On our A World At School blog, we wrote a guide for children to read and share about child labour and how the fight for education has an important part to play in it.

The Global Business Coalition for Education blog discusses how businesses are working to end child labour. It offers a discussion of the Children’s Rights and Business Principles generated by UNICEF, the UN Global Compact, and Save the Children, and how these can guide companies’ actions to reinforce  the rights of their most often overlooked stakeholders: children.

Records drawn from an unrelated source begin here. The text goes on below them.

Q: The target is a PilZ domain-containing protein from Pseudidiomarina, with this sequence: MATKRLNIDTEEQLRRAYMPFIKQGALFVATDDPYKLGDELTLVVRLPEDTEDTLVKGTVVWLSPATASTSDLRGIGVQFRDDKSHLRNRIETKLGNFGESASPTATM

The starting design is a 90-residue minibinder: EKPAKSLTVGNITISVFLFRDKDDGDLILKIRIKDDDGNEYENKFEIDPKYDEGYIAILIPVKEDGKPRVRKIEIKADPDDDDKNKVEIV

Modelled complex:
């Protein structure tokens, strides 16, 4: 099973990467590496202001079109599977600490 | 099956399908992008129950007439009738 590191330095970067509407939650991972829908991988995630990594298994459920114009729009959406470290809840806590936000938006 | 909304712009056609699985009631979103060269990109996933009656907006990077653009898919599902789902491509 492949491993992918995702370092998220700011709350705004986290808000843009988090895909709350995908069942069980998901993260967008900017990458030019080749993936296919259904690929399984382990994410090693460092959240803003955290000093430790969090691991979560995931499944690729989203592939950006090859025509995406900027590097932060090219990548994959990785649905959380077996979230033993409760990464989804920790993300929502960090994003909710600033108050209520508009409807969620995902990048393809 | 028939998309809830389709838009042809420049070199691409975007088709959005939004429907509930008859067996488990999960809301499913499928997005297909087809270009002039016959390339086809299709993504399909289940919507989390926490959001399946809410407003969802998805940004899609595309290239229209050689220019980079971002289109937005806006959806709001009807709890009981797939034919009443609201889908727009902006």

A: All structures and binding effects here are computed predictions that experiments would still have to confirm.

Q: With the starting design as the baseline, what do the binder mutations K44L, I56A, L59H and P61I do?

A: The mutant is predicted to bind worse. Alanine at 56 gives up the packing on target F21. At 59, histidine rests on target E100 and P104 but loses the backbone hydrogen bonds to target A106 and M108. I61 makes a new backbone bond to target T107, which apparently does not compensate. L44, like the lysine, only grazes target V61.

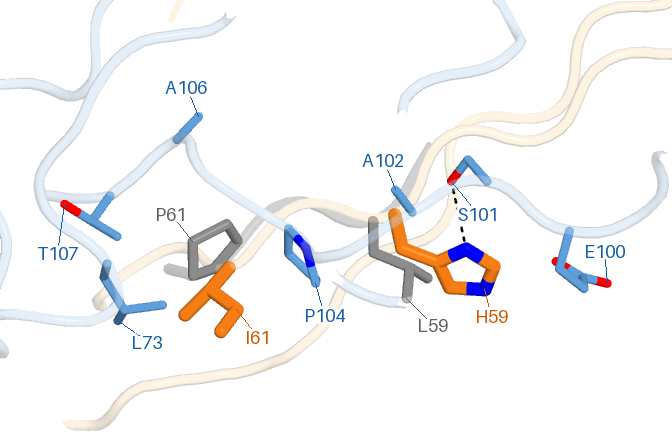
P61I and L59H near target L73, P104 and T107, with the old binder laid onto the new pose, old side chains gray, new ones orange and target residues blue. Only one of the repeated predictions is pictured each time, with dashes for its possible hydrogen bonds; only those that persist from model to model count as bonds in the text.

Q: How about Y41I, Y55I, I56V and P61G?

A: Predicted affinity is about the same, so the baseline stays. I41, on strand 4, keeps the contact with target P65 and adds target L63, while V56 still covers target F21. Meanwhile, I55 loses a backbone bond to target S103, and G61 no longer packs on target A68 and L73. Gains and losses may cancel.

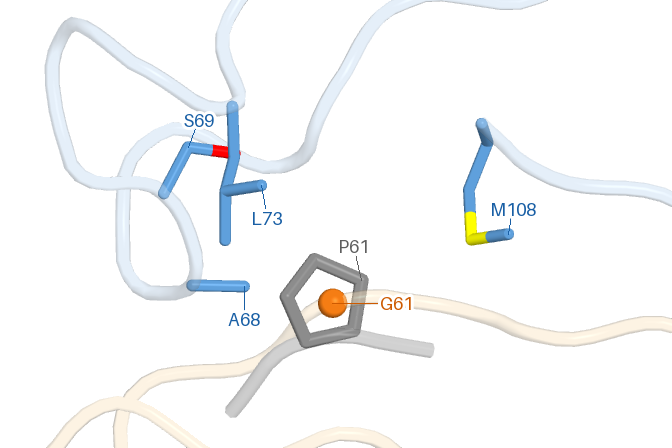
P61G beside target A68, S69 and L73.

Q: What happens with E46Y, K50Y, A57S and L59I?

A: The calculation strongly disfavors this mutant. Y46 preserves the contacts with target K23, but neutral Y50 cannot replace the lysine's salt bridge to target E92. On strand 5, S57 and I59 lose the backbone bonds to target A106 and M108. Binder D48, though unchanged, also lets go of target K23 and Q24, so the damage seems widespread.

Companies that pay fair wages, respect human rights, and support educational opportunity prevent child labor and over the long-term can strengthen communities and economies…This World Day Against Child Labor should stand as a reminder that child labor will not resolve itself, it will require the vigilance and commitment of everyone.

 

Over on the Huffington Post, A World At School and Global Business Coalition for Education’s policy, advocacy, and research director Kolleen Bouchane writes about the heartbreaking problem of child labour and its relation to structural poverty, disaster, and conflict, and urges support for the Global Humanitarian Fund for Education in Emergencies .

Child labor is often one of a range of terrible options open to the very poor in order to ensure basic survival. It’s a kind of survival that is difficult to imagine, one amid brutal poverty that is a grinding, multigenerational trap where many children don’t even survive to see their fifth birthday. Other options — starvation, for example — are so bad that the risk of sending a child even into hazardous work seems or actually is better than alternatives.